Cool! That’s even simpler and easier than the original system. I don’t have to compare a stat number or several stats to my roll. I simply roll the dice and hope for at least a 4 on every die. That’s it.

Sorcerers & Sellswords: hacking the rules I

Ray Otus is creating beautiful games. One of them is his weird-fantasy hack of John Harper’s Lasers & Feelings, called “Sorcerers & Sellswords“. You know I’m a total sucker for rules-lite games, but something always kept me from fully embracing the awesomeness that is S&S, or the source, L&L.

It ISN’T the fact that all dice rolls are player-facing. I’ve made my (uneasy, but hey) peace with that. The culprit is the way the character stats are expressed. I really don’t like it.

So how do they work in L&L, and in S&S (and the dozens of other hacks out there)?
It simple. You pick one Skill number between 2 and 5. “A low number means you will be better at Sorcery (weird powers, ancient/alien artifacts, intuition, persuasion, passionate action) and a high number means you will be better at Swords (mundane tools and weapons, logic, diplomacy, calm precise action)”.


I don’t know about you, but Sorcery, to me, SORCERY, does not mean passionate action. That’s definitely, absolutely, and undoubtedly Swords to me. On the other hand, SWORDS, to me, does not mean diplomacy or calm precise action. Not at all.

That’s the first thing that doesn’t sit right with me. And it’s NOT Ray’s fault. It’s the “fault” of the original system that only presented two stats that should represent what the game was all about.

Let’s recap real quick: You pick the Skill number, a number between 2 and 5, and the lower is, the better you are at “Sorcery”, and the higher it is, the better you are at “Swords”. Something comes up, you pick up between one and three d6, and roll them.

And now, it gets… too complex for my tastes: “For Sorcery, count the dice OVER your Skill number. For Swords, count the dice UNDER your Skill number. So I have only one number on my page, but I have to roll under or over, depending on the stat I’m using. But: why? Wouldn’t it be more practical, at the table, to have a stat number for each stat, roll under or equal to, and that’s it? I understand John Harper’s design behind it, it’s pure reduced elegance. But to me, easily amused and easily confused country bum that I am, to me, this is… impractical and a bit confusing.

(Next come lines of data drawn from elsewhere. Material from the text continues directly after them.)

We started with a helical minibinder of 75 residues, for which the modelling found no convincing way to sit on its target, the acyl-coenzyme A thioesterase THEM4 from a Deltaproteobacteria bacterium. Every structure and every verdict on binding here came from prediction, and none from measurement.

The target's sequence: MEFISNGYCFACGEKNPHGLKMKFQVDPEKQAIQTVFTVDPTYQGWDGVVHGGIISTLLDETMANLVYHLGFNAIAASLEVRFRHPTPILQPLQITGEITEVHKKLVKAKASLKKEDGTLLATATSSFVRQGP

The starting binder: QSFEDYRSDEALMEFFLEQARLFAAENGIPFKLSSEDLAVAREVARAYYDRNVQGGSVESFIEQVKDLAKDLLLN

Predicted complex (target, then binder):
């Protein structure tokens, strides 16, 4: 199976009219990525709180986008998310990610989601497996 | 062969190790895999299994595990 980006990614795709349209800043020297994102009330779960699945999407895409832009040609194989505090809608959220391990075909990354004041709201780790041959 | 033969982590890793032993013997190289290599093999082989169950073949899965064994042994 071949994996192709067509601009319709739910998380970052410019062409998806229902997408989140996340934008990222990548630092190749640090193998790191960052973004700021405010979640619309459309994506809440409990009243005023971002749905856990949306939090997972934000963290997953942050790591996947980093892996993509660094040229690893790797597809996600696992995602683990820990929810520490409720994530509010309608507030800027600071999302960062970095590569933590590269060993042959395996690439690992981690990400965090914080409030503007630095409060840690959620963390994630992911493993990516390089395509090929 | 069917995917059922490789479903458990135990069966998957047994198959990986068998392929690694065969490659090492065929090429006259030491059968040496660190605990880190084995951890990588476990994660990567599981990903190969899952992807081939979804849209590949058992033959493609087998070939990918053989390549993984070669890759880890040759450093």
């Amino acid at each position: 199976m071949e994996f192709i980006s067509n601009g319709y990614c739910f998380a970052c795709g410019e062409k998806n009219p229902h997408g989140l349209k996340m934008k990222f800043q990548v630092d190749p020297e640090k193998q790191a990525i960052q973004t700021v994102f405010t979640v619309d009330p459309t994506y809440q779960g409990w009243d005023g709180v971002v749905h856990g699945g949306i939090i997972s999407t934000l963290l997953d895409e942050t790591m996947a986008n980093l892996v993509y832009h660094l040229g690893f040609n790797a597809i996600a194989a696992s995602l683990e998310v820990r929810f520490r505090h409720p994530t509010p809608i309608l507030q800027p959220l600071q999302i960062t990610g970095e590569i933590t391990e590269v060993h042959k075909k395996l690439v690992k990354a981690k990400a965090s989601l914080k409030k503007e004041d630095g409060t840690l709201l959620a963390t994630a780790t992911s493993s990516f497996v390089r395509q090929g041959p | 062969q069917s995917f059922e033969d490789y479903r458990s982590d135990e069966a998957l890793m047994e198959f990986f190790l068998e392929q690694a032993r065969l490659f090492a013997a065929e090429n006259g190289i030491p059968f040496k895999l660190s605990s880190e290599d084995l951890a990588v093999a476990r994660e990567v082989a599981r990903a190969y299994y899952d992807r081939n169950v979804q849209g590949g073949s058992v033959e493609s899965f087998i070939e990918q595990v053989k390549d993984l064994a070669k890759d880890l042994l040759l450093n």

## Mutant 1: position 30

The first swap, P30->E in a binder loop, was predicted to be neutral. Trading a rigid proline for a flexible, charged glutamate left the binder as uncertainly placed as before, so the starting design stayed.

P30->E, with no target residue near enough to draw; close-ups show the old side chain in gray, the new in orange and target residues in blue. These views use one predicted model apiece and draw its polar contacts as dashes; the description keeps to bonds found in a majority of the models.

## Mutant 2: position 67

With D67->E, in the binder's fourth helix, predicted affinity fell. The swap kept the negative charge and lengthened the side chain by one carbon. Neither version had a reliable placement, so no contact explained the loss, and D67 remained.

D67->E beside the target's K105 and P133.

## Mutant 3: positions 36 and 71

So, instead, I do two things:

  1. Two new stats: Intuition and Charisma. Sorcery now really means “weird powers, and ancient/alien artifacts”. Swords now really is “weapons, the ability to fight (also unarmed)”. Persuasion? Use Charisma, please. Logic? Use the player’s. 
  2. A new system: Distribute 6 points between Intuition and Charisma, and another 6 points between Sorcery and Swords. No stat higher than a 5. No stat lower than a 1. If you save against a stat, roll under or equal to it. No Insight rolls. Everything else remains just as Ray wrote it.
So, for instance, this is a new S&S character:
Galgad O’Karrt, Shrewd Psion
Intuition 3
Charisma 3
Sorcery 5
Sword 1
Galgad tries to PSI Blast an igorant town guard. Galgad has prepared the attack and rolls 2d6 (1d6 standard, plus 1d6 for the preparation). PSI Blasts are Sorcery, obviously. I roll a 2 and a 6. So, one success (2), and one miss.
Galgad barely manages to PSI Blast the guard. Instead of knocking him out silently, the guard grunts loudly and crashes against the gate with a loud thud. 
Yup. Now I like it. Now I really like it.